I almost always ignore the introductory information when flying. I have heard about the seat belt thing, the floatie thing that you must use in case of a water landing, the raft that comes down and the oxygen mask.
However, this time I decided to listen and fascinating discoveries danced into my aging brain. (I just read a book on using active verbs).
First of all, the vests are not reversible. You can put them on upside down . . which is marginally OK if you can use your oxygen mask to help you breath while your head is underwater and your legs are sticking up out of the water. This is not a pleasant thought for me because it would allow me to see the sharks before, and during the time, they were ripping me from limb to precious limb.
Now I know about the technique of punching the shark in the nose if he decides to bite you. Of course, if you miss the nose you are likely to be swallowed whole leaving only a yellow vest to mark your final, fearful but combative moments.
If I get the vest on right, I would be able to see how many people actually listened to the advice of the stewards by counting the number of legs, dividing by two, and subtracting from the total number of floatie toys that actually got deployed.

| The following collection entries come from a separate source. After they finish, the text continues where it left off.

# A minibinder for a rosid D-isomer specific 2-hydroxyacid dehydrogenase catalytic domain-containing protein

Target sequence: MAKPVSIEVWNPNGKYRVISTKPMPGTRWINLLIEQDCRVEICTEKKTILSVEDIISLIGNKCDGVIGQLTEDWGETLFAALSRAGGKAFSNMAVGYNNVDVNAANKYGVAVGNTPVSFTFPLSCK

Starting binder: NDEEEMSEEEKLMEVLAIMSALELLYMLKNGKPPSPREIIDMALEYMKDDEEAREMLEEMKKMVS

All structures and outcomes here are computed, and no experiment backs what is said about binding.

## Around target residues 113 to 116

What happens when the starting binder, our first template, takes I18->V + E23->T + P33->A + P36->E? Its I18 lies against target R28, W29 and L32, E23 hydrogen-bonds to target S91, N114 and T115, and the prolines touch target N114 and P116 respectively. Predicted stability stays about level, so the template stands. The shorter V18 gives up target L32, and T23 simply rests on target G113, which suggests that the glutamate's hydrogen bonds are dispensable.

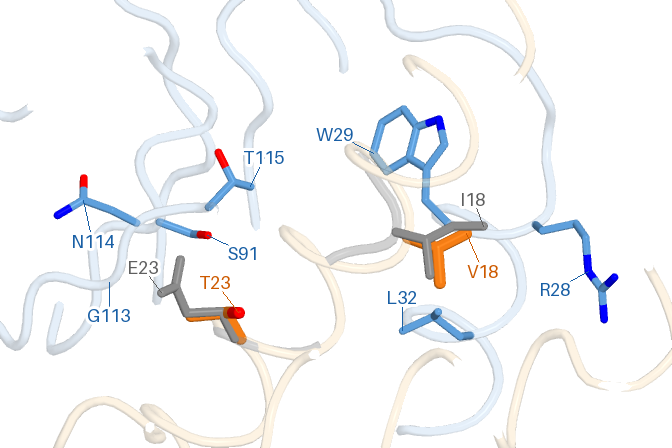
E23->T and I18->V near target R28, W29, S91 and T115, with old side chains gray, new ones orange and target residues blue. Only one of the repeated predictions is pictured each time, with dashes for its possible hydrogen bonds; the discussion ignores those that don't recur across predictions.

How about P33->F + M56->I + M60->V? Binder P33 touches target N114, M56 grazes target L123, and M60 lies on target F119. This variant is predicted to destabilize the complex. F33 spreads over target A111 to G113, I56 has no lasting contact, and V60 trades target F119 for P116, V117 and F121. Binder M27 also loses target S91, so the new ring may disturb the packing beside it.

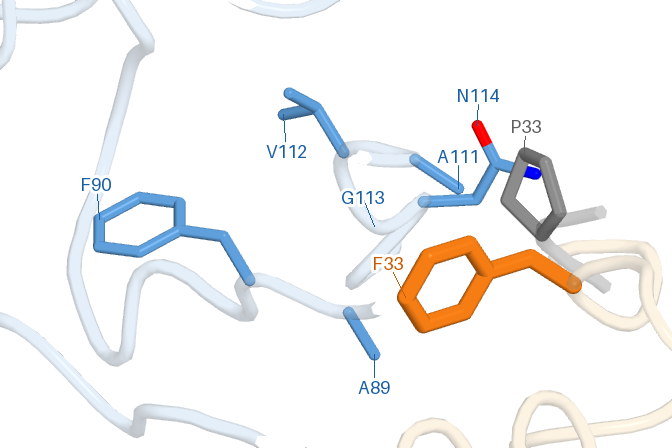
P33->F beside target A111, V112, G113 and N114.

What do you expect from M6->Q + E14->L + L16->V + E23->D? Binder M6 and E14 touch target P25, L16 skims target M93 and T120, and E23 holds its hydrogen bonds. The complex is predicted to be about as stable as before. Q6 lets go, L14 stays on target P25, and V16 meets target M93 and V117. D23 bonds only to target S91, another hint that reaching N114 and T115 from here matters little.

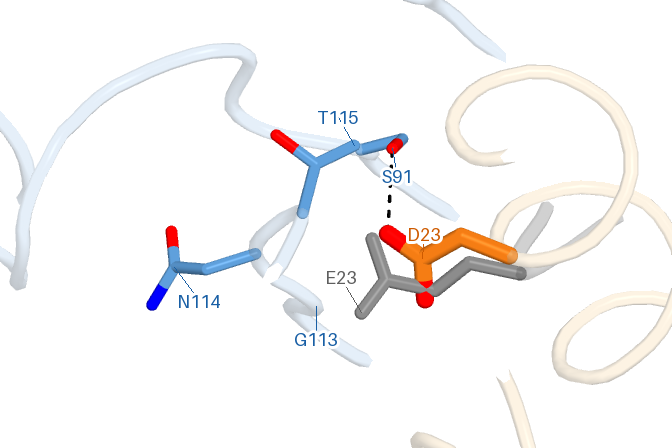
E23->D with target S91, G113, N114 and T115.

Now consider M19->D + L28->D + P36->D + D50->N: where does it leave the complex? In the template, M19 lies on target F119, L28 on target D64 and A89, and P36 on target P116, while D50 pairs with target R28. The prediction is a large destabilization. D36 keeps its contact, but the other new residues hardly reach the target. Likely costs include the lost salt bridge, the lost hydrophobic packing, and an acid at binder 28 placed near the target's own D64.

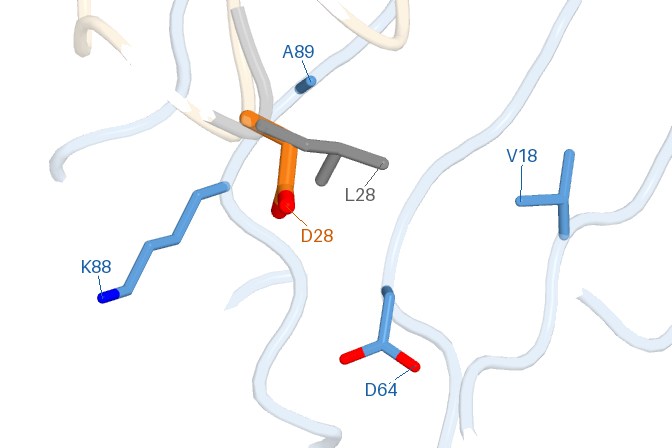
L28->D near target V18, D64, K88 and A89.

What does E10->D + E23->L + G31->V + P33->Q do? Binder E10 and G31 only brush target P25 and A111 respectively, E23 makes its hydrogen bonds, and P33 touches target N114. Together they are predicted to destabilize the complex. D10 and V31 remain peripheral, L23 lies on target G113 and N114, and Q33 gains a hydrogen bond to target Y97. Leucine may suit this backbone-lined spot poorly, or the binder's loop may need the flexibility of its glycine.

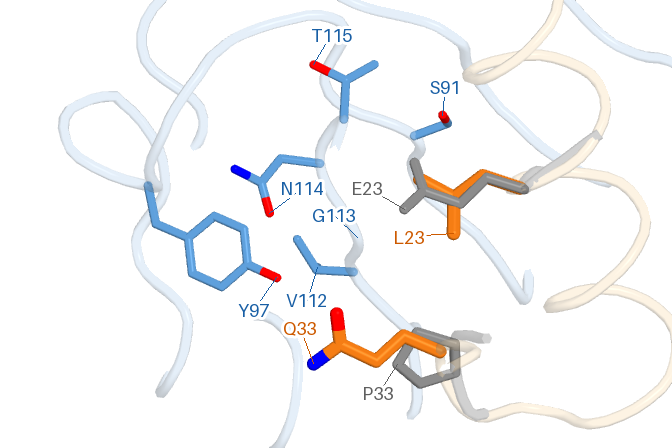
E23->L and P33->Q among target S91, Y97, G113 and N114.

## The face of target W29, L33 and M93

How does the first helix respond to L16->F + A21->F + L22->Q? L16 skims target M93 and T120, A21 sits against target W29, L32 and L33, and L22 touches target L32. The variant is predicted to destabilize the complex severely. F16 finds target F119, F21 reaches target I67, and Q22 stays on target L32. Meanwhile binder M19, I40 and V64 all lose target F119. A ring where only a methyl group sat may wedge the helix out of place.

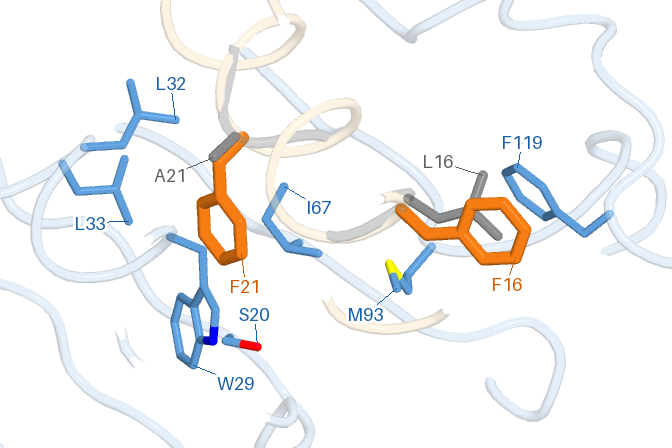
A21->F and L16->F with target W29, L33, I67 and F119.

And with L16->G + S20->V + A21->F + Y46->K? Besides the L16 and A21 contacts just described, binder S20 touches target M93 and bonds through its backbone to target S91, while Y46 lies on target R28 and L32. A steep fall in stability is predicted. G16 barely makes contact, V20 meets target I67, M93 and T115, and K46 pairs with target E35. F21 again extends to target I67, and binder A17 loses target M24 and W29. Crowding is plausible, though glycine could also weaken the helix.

The others that didn’t make it out of the fuselage are being ignored for this count because they obviously didn’t follow the lights on the flooring . . to the exit portal and probable certain death by drowning or being torn apart by multitudes of ravenous, sharp-toothed, 2000 pound monsters. They and their floatie toys ended up in Webster’s dictionary under the entry ‘Horrible Watery Deaths’.
Now, if the count of legs is an odd number, I am going to add one . . I think it is safe to assume that the first leg was lost in a failed attempt at kicking a hungry, but now satiated, predator on the nose.
Yep, I knew I shouldn’t have listen to the steward.